"Amafranca!"



Gistermiddag tufden Jacqueline en ik van Kigali naar Butare. Vrijdagmiddag: de meeste blanken maken dan dat ze in Kigali komen, vanwege het vrijdagavondfeest en geneuk daarna in de 4 nachtgelegenheden die de hoofdstad rijk is.

Maar wij dus tegen de stroom in van fourwheeldrives met ingewikkelde stickers op de deuren. De weg kan ik langzamerhand bijna dromen, maar het panorama erlangs niet en dat geldt ook de altijd wisselende samenstelling van figuranten die met tienduizenden langs de weg kruipen: nergens een plekje zonder mensen.

Miguel leert ook fietsen.

Miguel leert ook fietsen.

Ter hoogte van Gitarama, om precies te zijn juist daar waar de hoofdweg Kigali-Butare de afsplitsing richting centrum Gitarama kruist, is het een beetje drukker dan normaal. Ik rijd dus een beetje rustiger dan normaal. Middenop de kruising fietst een bejaarde man, dat wil zeggen, hij twijfelt tussen doorfietsen of stoppen. Dan slaat hij plotseling pal voor de auto de zijstraat richting centrum in. Remmen, remmen, remmen. Maar de stierenvanger voorop de Toyota Rav4 ramt de bejaarde man met fiets en al tegen het asfalt. Dat geldt ook de ribbenkasten van de geit die achterop de fiets vastgebonden zijn.

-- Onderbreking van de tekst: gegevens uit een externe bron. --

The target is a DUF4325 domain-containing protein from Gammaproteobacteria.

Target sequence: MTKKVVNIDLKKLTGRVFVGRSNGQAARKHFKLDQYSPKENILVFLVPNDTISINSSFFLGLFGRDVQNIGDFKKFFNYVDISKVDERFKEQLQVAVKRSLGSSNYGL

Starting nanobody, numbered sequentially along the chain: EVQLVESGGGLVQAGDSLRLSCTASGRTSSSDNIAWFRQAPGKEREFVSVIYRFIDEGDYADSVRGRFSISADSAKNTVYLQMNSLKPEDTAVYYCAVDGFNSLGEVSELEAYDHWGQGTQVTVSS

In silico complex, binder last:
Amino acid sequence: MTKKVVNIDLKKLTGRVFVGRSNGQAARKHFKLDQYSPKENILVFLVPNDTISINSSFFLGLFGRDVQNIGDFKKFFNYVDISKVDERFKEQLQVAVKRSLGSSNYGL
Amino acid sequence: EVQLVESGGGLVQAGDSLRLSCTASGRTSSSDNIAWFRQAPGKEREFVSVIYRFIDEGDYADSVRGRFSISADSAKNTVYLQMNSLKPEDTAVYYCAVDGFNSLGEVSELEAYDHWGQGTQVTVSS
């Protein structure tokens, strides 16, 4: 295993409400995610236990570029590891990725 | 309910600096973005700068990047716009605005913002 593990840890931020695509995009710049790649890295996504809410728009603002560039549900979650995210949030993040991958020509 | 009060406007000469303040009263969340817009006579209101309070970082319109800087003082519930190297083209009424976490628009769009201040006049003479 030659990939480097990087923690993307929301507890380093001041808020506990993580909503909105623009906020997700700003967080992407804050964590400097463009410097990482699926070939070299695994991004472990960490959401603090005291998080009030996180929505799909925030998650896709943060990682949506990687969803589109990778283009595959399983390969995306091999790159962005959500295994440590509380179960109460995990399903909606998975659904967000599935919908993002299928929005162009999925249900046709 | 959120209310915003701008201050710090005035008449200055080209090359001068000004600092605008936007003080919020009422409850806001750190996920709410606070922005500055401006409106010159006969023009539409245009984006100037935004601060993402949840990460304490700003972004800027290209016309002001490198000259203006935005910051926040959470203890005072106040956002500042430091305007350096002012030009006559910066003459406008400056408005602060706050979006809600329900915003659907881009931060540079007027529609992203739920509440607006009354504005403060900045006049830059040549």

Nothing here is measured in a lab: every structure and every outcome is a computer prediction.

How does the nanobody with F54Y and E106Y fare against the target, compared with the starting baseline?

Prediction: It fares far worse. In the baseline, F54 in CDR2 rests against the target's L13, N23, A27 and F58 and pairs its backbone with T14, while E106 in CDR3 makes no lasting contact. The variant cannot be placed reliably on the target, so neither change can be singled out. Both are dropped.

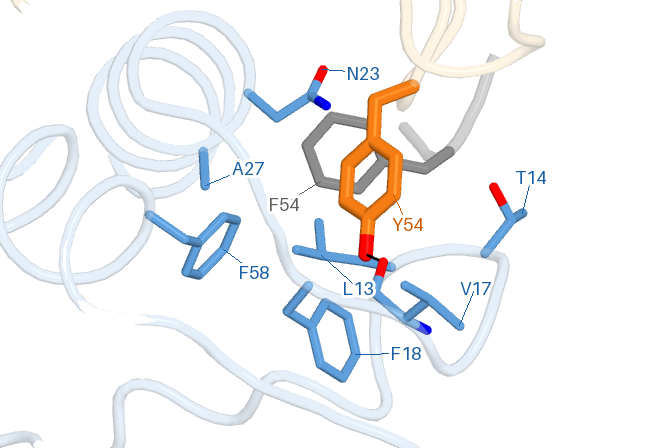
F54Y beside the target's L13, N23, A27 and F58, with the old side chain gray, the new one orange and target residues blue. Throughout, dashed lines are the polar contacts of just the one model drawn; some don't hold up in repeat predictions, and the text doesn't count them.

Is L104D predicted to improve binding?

Langzaam krabbelt het hoofd van de bejaarde heer boven de motorkap uit: gelukkig, hij leeft nog, hij krabbelt nog, sterker nog hij loopt nog, al is het hinkend. We stappen uit, maar nog voor ik een voet op het wegdek heb gezet, is de man omringd door een schare lokale bewoners, een menigte die al snel uitdijdt tot een man of 50. Ze ontfermen zich over het slachtoffer, die dader tegelijk is. De man had immers niet moeten of mogen oversteken als er een auto andert. Nog sterker, volgens de Rwandese verkeersreglementen mag hij niet eens fietsen: dat is verboden in het centrum van de stad, juist om dit soort ongevallen te voorkomen: met de fiets aan de hand lopen svp!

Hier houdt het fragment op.